ASSIGNMENT: If a line comes after the one containing "The first mutant", leave it out; copy every line before it, and that line too, exactly as written, starting from the first line of the entries.

DATA FOR PROCESSING:
──────────

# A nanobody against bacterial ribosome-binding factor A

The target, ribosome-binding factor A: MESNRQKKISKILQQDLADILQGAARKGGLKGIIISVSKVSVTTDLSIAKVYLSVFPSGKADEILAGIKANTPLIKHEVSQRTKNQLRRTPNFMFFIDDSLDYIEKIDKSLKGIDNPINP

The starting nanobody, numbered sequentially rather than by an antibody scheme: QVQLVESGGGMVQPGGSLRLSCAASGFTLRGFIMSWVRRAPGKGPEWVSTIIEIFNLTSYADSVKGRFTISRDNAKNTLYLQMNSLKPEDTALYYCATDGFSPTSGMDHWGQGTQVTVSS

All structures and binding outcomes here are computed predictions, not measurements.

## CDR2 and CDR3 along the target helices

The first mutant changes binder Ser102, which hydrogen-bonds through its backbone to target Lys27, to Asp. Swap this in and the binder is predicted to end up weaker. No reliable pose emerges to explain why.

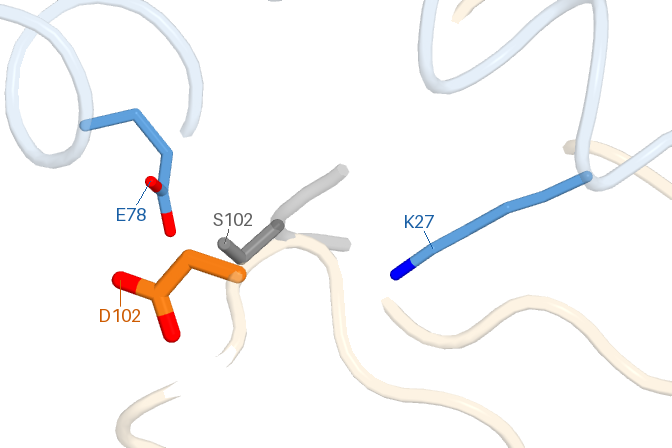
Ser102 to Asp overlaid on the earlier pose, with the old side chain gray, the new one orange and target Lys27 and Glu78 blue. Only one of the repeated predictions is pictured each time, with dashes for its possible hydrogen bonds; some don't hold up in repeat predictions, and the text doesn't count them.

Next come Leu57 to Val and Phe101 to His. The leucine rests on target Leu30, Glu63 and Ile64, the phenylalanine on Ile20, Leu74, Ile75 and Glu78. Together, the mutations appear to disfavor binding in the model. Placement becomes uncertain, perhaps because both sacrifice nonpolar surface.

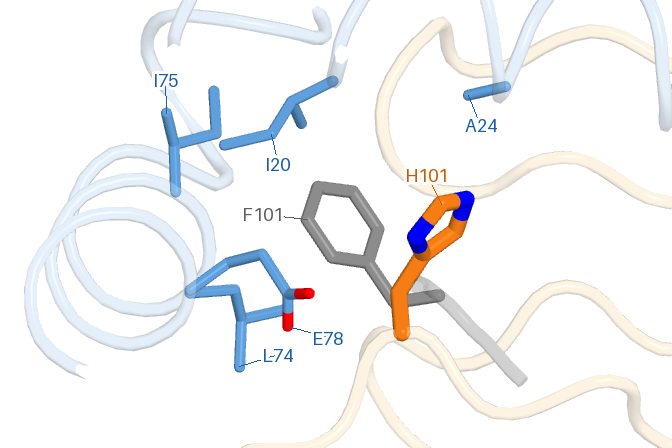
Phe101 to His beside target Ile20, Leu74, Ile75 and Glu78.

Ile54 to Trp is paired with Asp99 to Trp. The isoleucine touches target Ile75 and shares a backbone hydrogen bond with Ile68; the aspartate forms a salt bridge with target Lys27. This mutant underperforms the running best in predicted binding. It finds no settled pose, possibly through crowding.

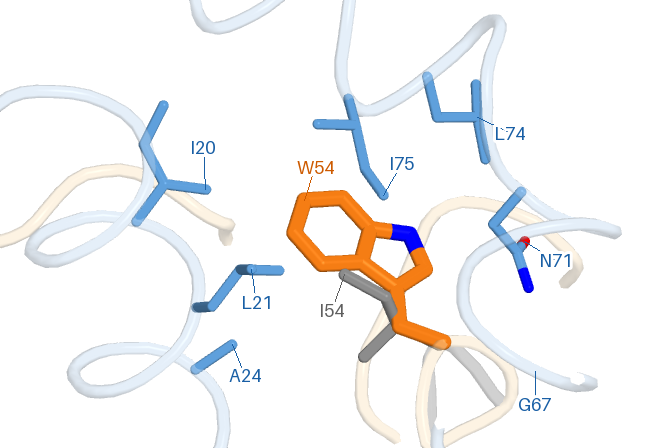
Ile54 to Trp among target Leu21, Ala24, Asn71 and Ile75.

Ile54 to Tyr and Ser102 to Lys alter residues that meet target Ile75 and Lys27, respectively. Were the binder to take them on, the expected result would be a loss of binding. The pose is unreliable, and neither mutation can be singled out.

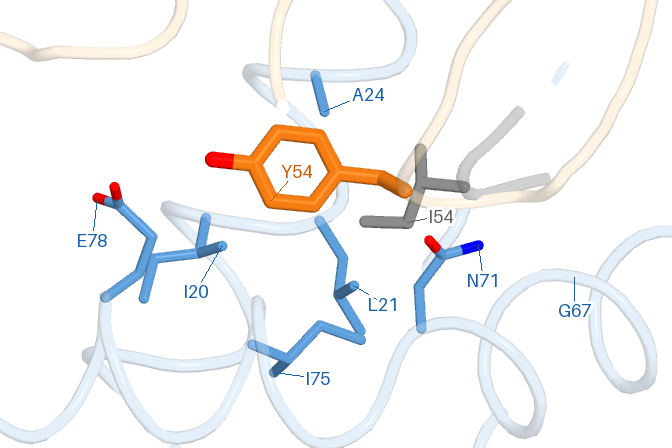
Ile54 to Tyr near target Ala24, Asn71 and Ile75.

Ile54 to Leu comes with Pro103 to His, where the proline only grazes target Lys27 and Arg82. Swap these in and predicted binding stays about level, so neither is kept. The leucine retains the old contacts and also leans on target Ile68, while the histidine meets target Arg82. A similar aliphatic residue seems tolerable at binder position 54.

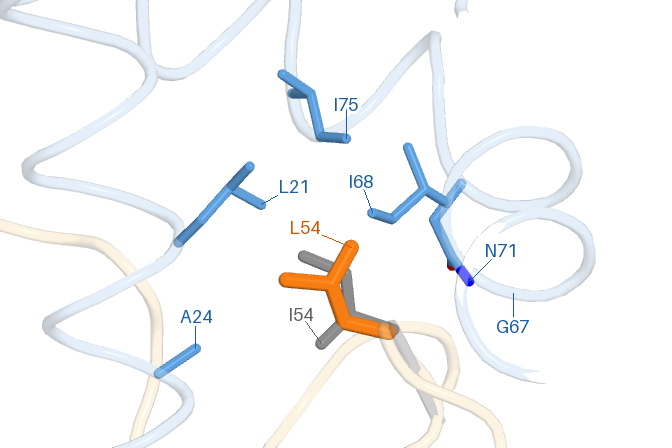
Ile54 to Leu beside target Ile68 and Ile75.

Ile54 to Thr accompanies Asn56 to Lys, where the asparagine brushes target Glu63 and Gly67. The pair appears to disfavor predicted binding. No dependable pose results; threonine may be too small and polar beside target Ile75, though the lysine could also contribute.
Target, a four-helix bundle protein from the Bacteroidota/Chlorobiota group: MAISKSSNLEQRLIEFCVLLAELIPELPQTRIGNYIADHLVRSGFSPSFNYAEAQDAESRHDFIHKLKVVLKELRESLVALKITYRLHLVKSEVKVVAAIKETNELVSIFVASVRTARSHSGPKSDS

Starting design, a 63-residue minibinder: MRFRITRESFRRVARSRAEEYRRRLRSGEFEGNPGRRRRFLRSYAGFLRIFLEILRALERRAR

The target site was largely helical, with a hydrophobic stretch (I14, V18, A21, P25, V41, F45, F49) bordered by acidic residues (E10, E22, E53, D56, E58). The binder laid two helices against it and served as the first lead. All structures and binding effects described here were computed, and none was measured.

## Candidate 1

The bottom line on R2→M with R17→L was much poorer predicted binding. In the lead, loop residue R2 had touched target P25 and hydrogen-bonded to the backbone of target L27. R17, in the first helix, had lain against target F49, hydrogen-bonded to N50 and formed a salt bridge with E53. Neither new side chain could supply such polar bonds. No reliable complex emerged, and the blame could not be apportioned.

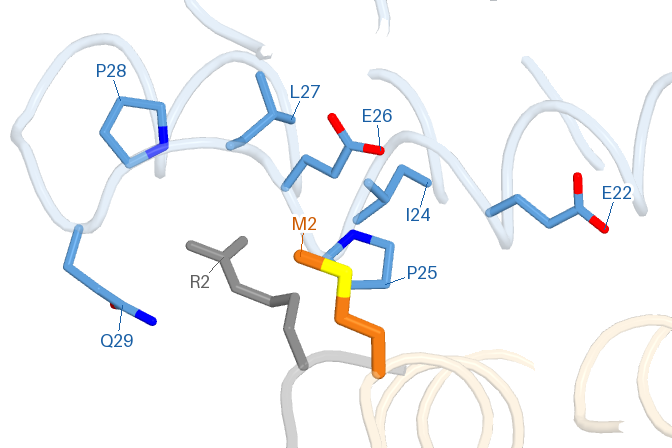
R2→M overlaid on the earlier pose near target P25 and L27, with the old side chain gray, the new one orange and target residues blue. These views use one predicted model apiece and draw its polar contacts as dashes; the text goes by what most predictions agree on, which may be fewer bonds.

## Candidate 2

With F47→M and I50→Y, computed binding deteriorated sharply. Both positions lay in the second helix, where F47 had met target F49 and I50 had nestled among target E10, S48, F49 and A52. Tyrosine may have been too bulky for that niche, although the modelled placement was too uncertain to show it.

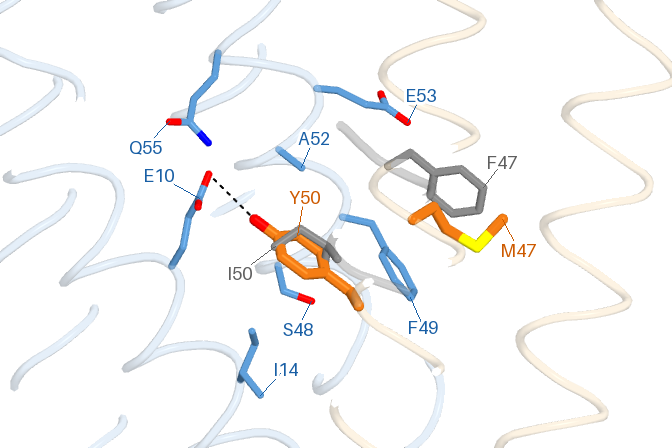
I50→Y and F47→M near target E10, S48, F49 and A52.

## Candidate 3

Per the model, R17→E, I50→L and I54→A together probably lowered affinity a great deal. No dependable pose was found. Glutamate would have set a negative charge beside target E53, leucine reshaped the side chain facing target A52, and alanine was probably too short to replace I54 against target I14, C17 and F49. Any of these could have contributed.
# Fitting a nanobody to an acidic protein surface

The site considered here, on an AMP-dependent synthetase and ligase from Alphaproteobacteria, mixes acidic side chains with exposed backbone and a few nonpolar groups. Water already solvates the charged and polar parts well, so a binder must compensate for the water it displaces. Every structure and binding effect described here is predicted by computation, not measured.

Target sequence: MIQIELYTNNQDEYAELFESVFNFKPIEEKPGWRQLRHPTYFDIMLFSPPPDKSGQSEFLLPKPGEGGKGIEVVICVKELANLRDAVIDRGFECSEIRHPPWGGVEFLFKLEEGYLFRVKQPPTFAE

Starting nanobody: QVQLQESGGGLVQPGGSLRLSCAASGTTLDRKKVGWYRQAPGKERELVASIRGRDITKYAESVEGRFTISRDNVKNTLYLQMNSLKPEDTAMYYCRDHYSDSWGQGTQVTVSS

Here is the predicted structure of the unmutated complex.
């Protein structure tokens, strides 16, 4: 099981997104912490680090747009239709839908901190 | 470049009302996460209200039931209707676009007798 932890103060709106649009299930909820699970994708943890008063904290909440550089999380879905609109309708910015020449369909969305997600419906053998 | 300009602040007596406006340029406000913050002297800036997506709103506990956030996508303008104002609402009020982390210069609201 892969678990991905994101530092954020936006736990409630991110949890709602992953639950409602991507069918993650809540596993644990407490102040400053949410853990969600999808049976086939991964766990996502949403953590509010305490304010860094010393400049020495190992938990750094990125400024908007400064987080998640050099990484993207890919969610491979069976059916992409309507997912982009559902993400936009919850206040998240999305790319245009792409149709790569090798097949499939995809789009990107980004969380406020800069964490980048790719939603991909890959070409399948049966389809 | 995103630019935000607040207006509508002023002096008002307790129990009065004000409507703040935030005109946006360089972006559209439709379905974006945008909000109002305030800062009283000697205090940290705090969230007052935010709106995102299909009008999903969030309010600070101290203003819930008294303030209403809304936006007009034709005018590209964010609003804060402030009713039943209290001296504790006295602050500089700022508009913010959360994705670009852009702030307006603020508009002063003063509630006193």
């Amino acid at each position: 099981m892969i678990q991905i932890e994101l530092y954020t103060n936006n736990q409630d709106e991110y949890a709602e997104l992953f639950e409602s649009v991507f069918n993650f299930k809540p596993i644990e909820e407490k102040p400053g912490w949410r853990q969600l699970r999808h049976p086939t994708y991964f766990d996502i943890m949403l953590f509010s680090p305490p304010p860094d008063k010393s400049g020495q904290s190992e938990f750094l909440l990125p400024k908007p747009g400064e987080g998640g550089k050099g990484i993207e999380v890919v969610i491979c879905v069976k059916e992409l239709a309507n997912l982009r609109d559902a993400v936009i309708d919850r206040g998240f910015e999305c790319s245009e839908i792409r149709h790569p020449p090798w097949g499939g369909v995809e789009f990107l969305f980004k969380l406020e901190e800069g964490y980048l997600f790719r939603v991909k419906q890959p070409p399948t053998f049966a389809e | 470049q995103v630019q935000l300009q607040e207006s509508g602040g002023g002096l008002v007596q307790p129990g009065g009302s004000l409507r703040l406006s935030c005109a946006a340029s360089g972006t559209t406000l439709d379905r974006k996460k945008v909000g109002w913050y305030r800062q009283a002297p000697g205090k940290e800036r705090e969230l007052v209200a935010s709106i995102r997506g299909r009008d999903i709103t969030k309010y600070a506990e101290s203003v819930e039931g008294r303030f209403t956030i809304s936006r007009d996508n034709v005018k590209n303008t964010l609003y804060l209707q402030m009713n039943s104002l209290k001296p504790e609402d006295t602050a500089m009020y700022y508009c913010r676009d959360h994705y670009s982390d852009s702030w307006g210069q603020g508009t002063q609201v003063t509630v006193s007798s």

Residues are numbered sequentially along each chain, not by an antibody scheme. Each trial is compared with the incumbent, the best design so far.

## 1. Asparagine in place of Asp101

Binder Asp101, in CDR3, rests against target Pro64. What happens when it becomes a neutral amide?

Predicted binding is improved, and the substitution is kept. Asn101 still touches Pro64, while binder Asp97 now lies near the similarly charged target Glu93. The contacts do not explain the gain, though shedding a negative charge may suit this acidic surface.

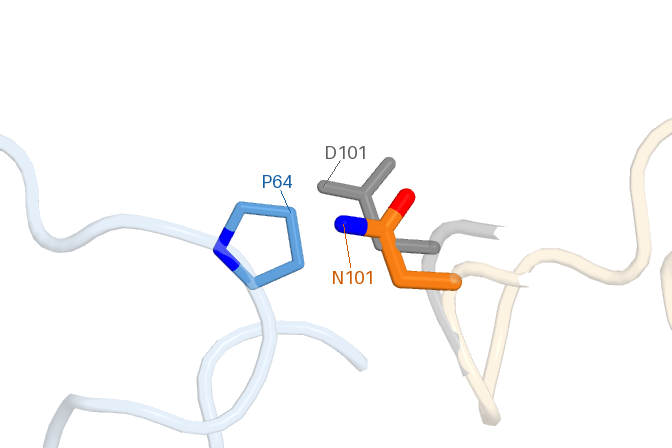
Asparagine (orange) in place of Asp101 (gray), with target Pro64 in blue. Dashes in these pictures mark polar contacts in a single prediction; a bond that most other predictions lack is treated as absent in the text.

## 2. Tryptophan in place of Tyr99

──────────

OUTPUT OF THE EXERCISE:
# A nanobody against bacterial ribosome-binding factor A

The target, ribosome-binding factor A: MESNRQKKISKILQQDLADILQGAARKGGLKGIIISVSKVSVTTDLSIAKVYLSVFPSGKADEILAGIKANTPLIKHEVSQRTKNQLRRTPNFMFFIDDSLDYIEKIDKSLKGIDNPINP

The starting nanobody, numbered sequentially rather than by an antibody scheme: QVQLVESGGGMVQPGGSLRLSCAASGFTLRGFIMSWVRRAPGKGPEWVSTIIEIFNLTSYADSVKGRFTISRDNAKNTLYLQMNSLKPEDTALYYCATDGFSPTSGMDHWGQGTQVTVSS

All structures and binding outcomes here are computed predictions, not measurements.

## CDR2 and CDR3 along the target helices

The first mutant changes binder Ser102, which hydrogen-bonds through its backbone to target Lys27, to Asp. Swap this in and the binder is predicted to end up weaker. No reliable pose emerges to explain why.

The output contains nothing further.